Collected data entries
===
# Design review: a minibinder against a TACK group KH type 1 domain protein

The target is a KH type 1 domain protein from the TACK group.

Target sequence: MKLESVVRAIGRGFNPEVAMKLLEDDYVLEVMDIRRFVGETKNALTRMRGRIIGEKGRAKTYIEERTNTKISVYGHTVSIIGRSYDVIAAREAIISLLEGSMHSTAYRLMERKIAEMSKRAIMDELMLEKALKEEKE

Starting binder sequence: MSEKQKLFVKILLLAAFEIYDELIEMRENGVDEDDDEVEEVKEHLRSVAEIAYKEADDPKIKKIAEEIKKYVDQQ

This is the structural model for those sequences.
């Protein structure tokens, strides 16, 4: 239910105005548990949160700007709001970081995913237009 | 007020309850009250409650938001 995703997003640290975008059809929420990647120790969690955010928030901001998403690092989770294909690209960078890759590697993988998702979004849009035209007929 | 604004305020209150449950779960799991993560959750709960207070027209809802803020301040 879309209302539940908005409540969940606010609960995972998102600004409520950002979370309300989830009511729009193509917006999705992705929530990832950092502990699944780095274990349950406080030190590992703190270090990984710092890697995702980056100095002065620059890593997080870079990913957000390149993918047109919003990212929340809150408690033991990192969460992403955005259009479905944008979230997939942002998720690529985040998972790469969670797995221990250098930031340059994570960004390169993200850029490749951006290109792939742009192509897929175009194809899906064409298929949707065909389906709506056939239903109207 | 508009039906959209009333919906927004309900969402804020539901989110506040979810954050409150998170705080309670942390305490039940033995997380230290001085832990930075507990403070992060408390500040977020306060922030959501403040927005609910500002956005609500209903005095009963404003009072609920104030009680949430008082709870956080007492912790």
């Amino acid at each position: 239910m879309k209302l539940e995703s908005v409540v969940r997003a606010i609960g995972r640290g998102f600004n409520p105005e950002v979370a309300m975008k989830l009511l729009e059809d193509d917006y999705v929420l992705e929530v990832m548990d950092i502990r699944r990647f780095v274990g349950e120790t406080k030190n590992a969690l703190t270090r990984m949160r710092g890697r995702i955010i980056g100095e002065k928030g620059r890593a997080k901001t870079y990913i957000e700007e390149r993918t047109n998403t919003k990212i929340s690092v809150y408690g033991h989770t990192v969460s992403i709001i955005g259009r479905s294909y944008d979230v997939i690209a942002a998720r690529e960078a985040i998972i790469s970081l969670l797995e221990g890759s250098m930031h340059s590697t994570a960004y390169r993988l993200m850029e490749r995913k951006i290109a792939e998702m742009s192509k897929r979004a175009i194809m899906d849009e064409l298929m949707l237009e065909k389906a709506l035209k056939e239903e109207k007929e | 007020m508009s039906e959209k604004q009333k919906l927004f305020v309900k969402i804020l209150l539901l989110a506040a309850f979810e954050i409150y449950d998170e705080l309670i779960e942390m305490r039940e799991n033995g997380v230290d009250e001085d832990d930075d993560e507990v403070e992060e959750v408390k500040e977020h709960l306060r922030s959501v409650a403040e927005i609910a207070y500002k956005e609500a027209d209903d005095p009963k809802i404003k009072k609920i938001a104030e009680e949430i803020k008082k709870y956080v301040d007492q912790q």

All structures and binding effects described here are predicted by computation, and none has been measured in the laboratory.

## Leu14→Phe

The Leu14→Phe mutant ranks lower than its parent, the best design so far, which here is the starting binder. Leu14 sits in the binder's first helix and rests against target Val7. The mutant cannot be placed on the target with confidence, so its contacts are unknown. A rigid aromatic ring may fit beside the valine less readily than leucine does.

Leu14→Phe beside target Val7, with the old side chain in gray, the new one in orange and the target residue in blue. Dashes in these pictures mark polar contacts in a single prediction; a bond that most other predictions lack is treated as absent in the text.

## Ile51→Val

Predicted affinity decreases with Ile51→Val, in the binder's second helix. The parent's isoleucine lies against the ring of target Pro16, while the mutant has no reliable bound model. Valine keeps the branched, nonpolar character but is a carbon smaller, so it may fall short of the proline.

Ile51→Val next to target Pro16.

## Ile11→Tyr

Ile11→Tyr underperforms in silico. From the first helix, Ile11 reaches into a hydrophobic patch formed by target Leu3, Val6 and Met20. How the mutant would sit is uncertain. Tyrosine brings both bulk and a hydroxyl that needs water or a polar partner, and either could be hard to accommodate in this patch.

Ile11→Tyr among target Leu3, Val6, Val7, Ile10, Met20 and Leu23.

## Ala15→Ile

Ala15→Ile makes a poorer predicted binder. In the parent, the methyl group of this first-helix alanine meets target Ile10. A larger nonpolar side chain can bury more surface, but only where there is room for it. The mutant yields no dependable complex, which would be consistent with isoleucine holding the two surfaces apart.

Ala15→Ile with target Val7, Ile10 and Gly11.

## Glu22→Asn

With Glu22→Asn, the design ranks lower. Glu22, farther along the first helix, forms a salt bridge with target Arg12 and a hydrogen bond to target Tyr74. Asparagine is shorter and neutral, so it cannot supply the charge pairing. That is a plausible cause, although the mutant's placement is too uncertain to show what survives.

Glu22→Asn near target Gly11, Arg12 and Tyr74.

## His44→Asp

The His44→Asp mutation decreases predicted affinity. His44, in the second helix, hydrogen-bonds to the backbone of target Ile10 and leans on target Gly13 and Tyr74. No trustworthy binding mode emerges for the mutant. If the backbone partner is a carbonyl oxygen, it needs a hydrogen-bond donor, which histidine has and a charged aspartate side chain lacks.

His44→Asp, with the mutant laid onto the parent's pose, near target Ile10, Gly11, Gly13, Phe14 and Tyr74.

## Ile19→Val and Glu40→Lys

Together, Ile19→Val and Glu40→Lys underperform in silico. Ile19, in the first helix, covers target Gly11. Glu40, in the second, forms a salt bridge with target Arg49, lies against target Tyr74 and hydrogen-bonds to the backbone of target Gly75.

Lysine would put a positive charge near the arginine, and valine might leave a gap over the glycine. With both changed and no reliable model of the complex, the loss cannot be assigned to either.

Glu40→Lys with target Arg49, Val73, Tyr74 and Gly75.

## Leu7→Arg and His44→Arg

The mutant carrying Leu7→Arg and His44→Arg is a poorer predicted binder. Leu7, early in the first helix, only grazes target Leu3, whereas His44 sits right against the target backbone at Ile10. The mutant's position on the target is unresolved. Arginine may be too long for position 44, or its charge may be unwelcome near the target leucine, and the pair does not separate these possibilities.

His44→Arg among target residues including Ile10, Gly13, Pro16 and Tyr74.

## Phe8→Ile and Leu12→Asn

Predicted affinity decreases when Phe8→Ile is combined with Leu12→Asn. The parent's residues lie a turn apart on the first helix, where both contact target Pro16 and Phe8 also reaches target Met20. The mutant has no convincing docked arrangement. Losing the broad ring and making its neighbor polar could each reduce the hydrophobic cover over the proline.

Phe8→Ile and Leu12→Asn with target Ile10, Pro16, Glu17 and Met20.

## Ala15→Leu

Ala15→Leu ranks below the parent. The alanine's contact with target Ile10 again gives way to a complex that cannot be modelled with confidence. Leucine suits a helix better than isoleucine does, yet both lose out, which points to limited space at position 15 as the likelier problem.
===
EXERCISE
What is asked for is an exact copy of the lines above from the one containing "The target is a" through the one containing "This is the", and only those.

EXPECTED ANSWER
The target is a KH type 1 domain protein from the TACK group.

Target sequence: MKLESVVRAIGRGFNPEVAMKLLEDDYVLEVMDIRRFVGETKNALTRMRGRIIGEKGRAKTYIEERTNTKISVYGHTVSIIGRSYDVIAAREAIISLLEGSMHSTAYRLMERKIAEMSKRAIMDELMLEKALKEEKE

Starting binder sequence: MSEKQKLFVKILLLAAFEIYDELIEMRENGVDEDDDEVEEVKEHLRSVAEIAYKEADDPKIKKIAEEIKKYVDQQ

This is the structural model for those sequences.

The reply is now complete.